[Data entries]
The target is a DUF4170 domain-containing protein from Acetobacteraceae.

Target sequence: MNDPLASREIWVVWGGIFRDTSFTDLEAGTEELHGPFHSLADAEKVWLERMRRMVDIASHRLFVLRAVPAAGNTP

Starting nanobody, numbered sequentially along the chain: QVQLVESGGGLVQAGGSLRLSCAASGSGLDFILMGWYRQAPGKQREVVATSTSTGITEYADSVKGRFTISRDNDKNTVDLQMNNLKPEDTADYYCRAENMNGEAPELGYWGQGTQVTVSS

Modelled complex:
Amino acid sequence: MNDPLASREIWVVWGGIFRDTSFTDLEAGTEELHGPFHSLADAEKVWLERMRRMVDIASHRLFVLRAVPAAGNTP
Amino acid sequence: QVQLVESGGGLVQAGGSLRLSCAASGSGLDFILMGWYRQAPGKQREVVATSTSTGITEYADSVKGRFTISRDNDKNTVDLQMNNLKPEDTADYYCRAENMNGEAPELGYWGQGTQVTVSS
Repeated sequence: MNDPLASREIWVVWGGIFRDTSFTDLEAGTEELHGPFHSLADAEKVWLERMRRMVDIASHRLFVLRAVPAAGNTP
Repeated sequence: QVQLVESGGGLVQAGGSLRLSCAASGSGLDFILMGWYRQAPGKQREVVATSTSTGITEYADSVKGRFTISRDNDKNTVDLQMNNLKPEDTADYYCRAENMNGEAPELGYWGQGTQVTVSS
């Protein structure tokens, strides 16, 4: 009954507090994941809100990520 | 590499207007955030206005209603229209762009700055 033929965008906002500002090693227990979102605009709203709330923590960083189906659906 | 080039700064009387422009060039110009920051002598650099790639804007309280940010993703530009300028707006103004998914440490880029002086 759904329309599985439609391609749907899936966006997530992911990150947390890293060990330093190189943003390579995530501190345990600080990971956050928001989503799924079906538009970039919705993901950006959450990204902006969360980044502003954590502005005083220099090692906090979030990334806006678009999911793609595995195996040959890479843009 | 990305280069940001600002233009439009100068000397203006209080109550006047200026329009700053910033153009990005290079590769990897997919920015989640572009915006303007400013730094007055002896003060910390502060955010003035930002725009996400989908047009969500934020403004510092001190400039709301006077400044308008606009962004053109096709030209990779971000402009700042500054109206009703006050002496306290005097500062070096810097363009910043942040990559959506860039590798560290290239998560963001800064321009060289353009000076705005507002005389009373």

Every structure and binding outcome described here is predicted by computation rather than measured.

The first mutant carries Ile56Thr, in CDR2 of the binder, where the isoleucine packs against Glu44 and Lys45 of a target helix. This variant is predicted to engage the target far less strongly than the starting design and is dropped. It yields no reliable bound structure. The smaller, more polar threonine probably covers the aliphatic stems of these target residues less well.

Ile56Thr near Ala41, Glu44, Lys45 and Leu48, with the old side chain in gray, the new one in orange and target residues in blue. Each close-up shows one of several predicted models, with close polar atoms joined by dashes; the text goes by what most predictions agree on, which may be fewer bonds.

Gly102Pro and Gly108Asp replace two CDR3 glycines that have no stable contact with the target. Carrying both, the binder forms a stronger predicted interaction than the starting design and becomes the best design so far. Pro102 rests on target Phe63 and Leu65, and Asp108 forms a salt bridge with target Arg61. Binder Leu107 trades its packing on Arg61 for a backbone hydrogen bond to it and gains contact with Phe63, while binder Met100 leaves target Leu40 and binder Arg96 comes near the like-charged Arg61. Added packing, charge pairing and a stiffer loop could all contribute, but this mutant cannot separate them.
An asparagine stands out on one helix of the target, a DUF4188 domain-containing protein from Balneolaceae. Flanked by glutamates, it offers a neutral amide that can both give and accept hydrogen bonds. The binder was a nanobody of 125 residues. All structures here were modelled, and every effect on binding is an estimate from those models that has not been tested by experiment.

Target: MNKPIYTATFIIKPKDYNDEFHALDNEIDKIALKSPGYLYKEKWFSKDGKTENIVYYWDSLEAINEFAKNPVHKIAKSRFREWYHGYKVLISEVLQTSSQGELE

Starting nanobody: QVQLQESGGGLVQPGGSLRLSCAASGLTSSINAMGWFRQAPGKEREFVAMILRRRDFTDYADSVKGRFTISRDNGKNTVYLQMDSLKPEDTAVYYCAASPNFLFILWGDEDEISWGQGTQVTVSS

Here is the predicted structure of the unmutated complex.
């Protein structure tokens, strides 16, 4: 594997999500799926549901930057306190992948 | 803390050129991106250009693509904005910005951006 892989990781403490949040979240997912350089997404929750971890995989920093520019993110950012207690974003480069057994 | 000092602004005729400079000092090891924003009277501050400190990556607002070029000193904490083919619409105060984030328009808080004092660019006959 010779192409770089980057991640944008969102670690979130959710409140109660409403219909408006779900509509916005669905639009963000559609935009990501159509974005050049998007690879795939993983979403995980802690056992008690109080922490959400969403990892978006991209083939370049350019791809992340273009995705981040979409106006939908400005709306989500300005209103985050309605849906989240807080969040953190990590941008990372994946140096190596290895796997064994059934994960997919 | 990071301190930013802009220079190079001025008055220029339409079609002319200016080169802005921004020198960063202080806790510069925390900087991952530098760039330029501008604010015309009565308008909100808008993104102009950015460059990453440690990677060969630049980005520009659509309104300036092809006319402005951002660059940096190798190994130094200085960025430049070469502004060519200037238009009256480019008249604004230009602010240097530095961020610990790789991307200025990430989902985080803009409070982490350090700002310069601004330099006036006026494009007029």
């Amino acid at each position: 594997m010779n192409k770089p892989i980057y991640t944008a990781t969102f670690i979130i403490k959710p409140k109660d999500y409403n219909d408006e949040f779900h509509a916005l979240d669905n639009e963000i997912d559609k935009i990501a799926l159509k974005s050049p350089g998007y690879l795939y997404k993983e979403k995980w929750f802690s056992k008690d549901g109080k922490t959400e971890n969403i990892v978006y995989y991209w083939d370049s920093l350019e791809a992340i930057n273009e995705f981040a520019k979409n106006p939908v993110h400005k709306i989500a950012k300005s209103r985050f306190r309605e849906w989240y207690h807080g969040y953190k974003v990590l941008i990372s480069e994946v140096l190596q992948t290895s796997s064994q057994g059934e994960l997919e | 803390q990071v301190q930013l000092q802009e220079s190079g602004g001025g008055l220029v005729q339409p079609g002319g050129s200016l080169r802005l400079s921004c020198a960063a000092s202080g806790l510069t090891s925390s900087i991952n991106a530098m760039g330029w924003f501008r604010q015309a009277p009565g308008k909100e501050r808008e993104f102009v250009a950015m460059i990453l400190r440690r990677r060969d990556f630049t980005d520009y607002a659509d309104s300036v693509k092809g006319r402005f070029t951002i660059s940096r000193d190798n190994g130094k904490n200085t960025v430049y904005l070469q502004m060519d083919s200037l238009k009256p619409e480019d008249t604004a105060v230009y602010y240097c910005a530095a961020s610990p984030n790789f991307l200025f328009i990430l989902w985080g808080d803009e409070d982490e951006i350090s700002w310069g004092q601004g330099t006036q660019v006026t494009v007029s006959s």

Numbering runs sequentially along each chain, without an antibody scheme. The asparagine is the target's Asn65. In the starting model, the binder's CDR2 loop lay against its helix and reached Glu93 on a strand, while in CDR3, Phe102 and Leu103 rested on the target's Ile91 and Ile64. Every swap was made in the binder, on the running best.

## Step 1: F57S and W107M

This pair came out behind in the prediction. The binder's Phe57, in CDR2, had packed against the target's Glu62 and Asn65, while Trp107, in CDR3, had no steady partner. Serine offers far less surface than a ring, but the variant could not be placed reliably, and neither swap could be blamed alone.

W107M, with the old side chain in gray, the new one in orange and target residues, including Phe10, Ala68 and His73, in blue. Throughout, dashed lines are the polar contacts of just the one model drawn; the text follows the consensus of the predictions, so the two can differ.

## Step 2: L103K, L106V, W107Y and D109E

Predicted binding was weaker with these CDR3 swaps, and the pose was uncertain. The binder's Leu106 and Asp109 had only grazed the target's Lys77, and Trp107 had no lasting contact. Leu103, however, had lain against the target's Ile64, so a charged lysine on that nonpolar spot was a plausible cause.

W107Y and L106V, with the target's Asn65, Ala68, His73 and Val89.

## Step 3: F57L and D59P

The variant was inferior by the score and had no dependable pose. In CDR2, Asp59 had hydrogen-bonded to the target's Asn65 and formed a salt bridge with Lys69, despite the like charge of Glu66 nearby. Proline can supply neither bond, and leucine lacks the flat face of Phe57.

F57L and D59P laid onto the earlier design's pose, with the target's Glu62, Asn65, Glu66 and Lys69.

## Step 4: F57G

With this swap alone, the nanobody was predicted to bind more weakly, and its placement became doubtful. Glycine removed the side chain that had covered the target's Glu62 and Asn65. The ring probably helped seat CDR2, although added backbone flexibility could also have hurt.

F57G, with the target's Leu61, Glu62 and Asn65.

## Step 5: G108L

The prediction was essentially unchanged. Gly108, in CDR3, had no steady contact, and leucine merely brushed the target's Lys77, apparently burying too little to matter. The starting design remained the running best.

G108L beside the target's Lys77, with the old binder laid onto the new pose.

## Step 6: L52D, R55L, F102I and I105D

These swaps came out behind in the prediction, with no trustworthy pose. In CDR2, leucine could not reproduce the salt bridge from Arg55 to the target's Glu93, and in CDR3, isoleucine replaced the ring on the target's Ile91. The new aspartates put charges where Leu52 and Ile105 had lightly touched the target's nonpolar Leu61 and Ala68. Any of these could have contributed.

== THE TASK ==
Give back exactly the lines from the one containing "F57G, with the" through the last line of the records.

== EXERCISE SOLUTION ==
F57G, with the target's Leu61, Glu62 and Asn65.

## Step 5: G108L

The prediction was essentially unchanged. Gly108, in CDR3, had no steady contact, and leucine merely brushed the target's Lys77, apparently burying too little to matter. The starting design remained the running best.

G108L beside the target's Lys77, with the old binder laid onto the new pose.

## Step 6: L52D, R55L, F102I and I105D

These swaps came out behind in the prediction, with no trustworthy pose. In CDR2, leucine could not reproduce the salt bridge from Arg55 to the target's Glu93, and in CDR3, isoleucine replaced the ring on the target's Ile91. The new aspartates put charges where Leu52 and Ile105 had lightly touched the target's nonpolar Leu61 and Ala68. Any of these could have contributed.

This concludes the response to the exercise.